The Crops Discovery and Translational Development team, a part of the Agricultural Development Program Strategy Team (PST) at the Gates Foundation engaged the Strategic Analysis, Research & Training (START) Center to summarize information on the potential for underutilized non-symbiotic nitrogen-fixing (NSNF) microbes as biofertilizers. The START team did this by conducting key informant interviews (KIIs) and performing a rapid literature review. Specifically, this project looked at understanding the landscape of basic science around NSNF mechanisms, identifying barriers, facilitators, and opportunities in the translational process and identifying any existing NSNF products in use.

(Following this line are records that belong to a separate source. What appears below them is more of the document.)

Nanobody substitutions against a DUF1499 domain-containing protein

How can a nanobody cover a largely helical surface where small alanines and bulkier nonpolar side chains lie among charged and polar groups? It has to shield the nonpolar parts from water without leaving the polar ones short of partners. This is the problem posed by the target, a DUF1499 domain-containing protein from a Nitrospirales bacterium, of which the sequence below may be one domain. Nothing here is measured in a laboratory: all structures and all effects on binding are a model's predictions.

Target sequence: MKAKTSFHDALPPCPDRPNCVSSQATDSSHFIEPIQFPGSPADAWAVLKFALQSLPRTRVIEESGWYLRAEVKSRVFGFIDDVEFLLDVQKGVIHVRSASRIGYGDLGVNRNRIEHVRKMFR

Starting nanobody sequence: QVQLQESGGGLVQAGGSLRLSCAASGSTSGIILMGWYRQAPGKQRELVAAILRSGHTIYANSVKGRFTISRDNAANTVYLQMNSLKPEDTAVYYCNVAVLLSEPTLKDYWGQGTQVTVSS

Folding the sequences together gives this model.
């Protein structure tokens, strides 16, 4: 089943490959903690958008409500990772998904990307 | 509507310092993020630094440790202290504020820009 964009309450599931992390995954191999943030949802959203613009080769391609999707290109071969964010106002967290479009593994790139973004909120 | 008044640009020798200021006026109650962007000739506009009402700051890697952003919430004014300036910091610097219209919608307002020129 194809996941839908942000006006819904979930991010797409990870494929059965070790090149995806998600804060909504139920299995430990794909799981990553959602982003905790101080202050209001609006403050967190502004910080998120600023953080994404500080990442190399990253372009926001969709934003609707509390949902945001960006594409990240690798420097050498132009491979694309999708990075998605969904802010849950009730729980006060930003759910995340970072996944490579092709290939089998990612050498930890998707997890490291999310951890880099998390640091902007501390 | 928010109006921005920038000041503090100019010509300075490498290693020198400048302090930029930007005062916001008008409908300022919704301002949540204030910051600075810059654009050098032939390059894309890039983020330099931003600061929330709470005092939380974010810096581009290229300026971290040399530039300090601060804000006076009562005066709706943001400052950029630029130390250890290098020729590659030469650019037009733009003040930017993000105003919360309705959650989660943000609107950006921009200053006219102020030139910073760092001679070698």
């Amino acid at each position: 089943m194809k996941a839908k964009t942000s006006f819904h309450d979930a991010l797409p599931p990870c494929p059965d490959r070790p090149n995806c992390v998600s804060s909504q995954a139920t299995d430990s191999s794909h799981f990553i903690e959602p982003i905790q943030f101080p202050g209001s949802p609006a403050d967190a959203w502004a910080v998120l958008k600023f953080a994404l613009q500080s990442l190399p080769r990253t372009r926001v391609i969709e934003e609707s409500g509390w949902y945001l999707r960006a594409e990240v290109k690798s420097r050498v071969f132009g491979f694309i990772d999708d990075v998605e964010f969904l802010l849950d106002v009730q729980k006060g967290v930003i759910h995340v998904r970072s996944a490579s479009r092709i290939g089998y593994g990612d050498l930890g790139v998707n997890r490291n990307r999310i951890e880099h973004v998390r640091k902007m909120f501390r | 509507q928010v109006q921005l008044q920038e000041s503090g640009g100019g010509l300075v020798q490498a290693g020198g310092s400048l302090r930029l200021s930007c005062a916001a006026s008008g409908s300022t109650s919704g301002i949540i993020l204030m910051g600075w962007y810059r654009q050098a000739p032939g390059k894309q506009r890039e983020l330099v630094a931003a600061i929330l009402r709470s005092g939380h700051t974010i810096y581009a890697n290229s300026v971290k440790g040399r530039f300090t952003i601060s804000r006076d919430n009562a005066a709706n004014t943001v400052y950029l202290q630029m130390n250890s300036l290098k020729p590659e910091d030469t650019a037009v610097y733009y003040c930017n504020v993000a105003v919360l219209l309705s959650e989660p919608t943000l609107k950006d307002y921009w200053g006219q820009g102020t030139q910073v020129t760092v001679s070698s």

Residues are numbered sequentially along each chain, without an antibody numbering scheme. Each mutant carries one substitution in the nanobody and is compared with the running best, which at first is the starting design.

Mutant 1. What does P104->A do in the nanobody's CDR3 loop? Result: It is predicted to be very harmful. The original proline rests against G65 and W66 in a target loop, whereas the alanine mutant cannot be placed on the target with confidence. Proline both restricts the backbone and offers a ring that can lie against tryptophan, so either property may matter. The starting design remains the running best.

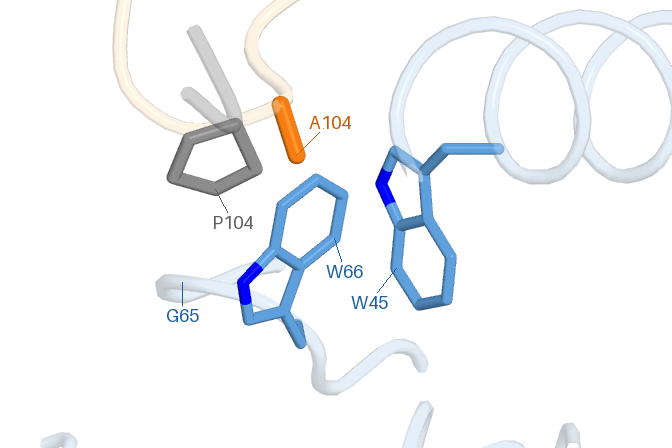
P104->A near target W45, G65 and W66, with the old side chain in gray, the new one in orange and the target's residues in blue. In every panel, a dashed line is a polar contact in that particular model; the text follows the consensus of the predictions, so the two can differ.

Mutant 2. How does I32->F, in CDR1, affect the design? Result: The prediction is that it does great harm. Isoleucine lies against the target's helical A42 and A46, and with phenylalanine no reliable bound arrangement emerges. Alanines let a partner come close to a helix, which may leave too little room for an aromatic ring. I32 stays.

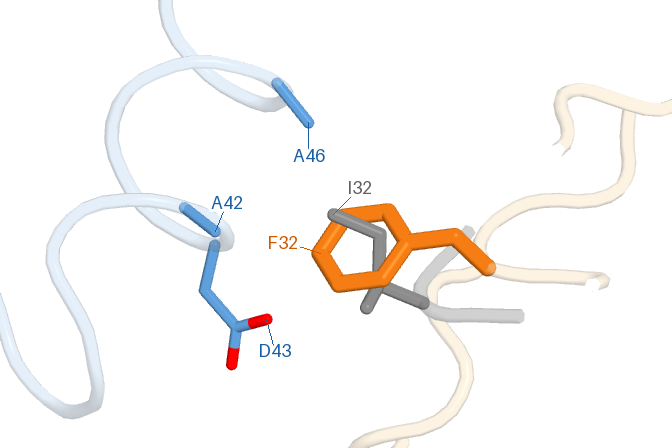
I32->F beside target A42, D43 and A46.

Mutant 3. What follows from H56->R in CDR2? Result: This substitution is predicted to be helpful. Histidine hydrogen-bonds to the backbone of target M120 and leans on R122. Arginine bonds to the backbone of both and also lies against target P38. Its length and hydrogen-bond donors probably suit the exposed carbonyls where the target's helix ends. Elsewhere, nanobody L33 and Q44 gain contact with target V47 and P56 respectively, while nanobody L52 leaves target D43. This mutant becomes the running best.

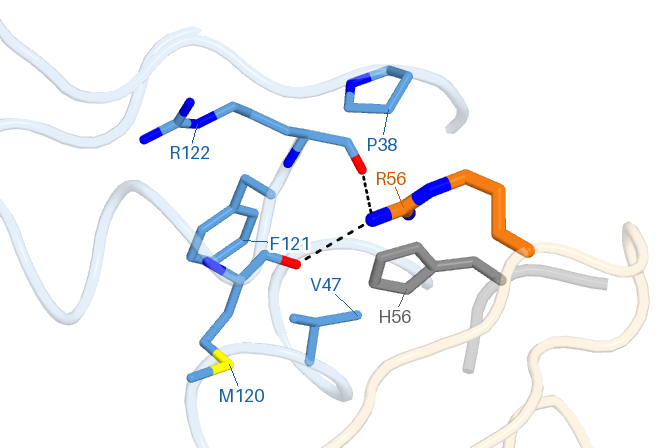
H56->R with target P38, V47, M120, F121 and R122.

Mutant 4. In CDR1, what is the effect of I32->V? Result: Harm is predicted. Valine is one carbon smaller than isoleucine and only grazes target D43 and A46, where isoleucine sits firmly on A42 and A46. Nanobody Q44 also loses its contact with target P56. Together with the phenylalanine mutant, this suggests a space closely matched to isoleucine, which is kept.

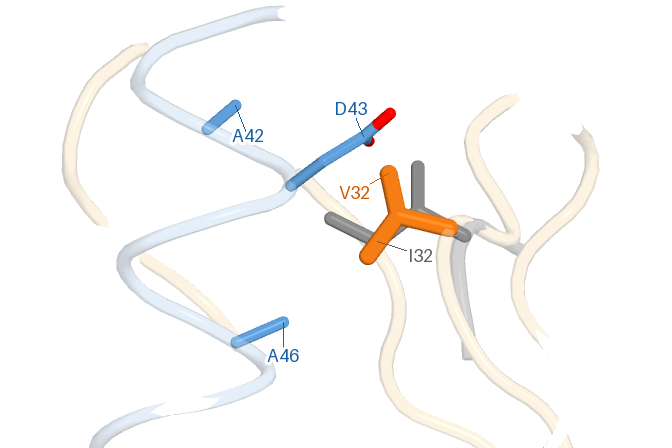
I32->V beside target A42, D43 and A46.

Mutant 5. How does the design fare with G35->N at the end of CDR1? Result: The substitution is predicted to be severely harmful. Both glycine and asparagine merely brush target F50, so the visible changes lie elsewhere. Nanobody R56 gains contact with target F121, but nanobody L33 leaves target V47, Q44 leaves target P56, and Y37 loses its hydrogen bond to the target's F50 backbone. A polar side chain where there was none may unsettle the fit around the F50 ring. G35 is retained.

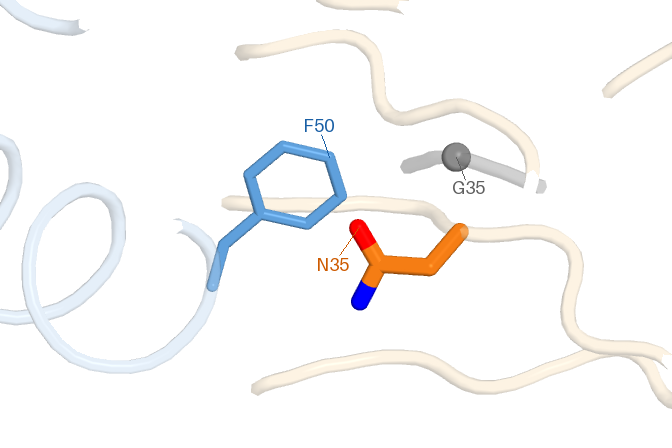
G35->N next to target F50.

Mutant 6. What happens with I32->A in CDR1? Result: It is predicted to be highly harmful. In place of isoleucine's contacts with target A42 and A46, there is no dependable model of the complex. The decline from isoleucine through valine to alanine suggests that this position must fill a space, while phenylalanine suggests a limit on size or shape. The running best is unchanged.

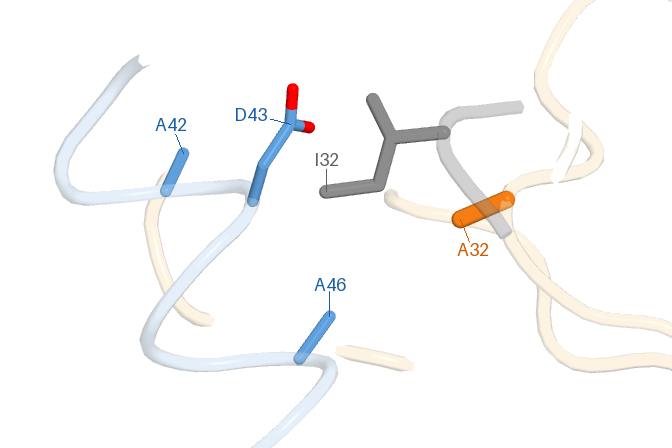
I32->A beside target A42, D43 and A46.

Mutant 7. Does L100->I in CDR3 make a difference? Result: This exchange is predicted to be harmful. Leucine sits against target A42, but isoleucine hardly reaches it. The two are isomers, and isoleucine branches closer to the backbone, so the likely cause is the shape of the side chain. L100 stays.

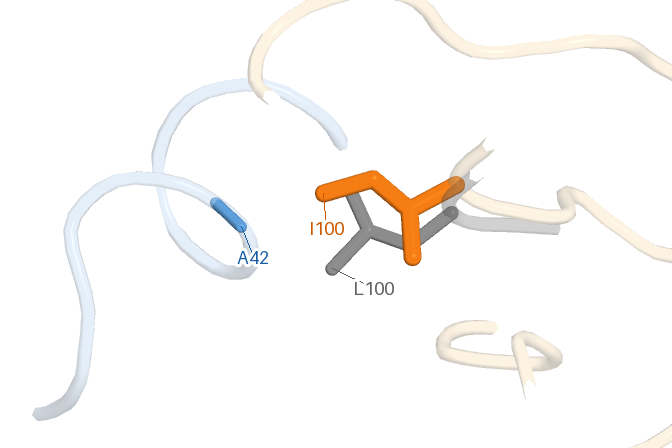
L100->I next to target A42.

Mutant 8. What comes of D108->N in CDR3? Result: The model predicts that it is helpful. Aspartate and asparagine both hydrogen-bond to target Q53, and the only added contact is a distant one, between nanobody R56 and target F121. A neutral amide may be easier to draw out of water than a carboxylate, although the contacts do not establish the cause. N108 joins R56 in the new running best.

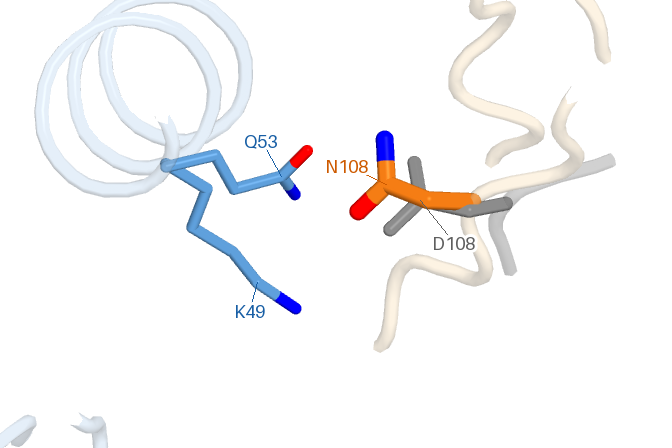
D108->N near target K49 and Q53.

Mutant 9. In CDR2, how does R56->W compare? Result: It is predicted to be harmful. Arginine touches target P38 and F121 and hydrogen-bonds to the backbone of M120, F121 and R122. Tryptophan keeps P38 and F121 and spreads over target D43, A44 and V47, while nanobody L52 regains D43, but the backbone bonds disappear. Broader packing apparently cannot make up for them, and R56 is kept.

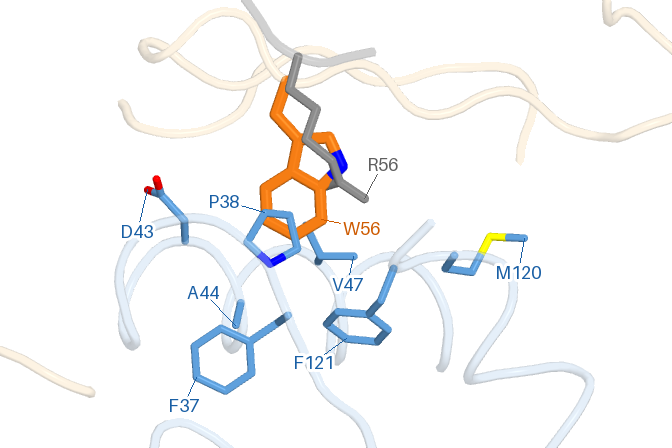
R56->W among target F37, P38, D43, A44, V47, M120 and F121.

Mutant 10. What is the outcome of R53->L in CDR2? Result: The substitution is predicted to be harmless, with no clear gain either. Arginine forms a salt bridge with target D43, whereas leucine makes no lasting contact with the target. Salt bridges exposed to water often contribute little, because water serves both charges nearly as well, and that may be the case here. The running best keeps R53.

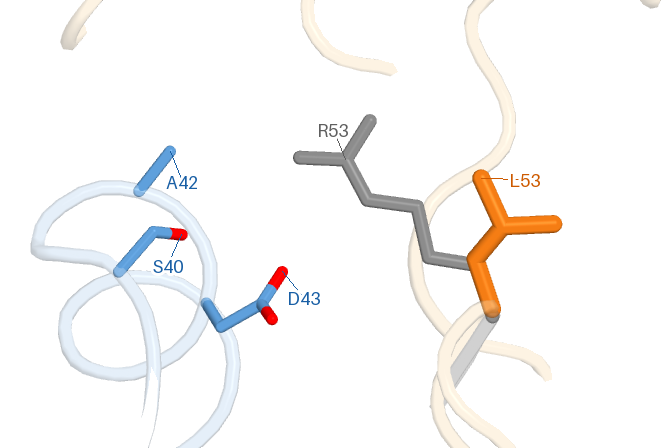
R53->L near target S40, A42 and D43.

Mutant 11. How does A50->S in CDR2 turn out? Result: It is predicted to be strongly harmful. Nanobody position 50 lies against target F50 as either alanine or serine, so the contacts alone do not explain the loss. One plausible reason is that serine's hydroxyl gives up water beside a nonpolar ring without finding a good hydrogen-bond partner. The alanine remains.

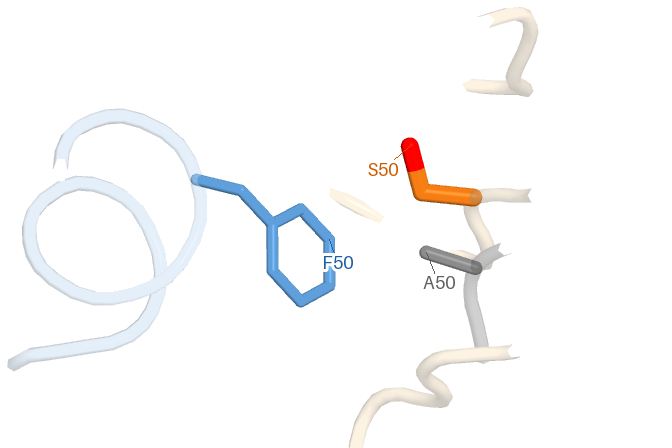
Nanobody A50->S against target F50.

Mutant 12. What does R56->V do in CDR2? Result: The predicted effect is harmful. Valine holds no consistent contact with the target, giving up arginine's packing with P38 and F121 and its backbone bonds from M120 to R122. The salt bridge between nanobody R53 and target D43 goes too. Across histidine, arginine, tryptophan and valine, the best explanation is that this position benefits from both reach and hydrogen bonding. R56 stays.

Of the 1,000 articles screened, the team extracted data from 27. Most of these 27 studies were set in low- or middle-income countries, with 44% of the studies focused on rice and limited focus in sub-Saharan Africa. Only 19% of the studies discussed yield outcomes, and there was minimal discussion on product development barriers. Through 10 KIIs, the team identified barriers, facilitators, and opportunities on NSNF microbes covering basic science, pilot product development, real-world adoption, and scale up in both the Global North and Global South.
The START team found there is untapped potential of underutilized non-symbiotic nitrogen-fixing microbes, especially in native ecosystems. These diverse microbes could promote plant growth and nutrient cycling, offering promising bio-based solutions. Using indigenous microbial strains that are already adapted to local environments is key. Microbes from local soils are better suited for developing biofertilizers for these contexts.
A major challenge to this progress is the translation of research findings into commercial products. Quality control and regulatory support are needed to ensure biofertilizers perform effectively across different field conditions. Inconsistent field performance and low farmer awareness remain significant obstacles, even with promising NSNF products. Pilot studies and field trials are necessary to validate the real-world benefits and scalability of NSNF microbes across diverse agricultural settings.
In summary, the use of NSNF biofertilizers can be advanced by a focus on native microbial strains, rigorous field trials, establishment of regulatory support, and capacity building. These steps could improve crop yields for small-holder farmers and contribute to sustainable agricultural development.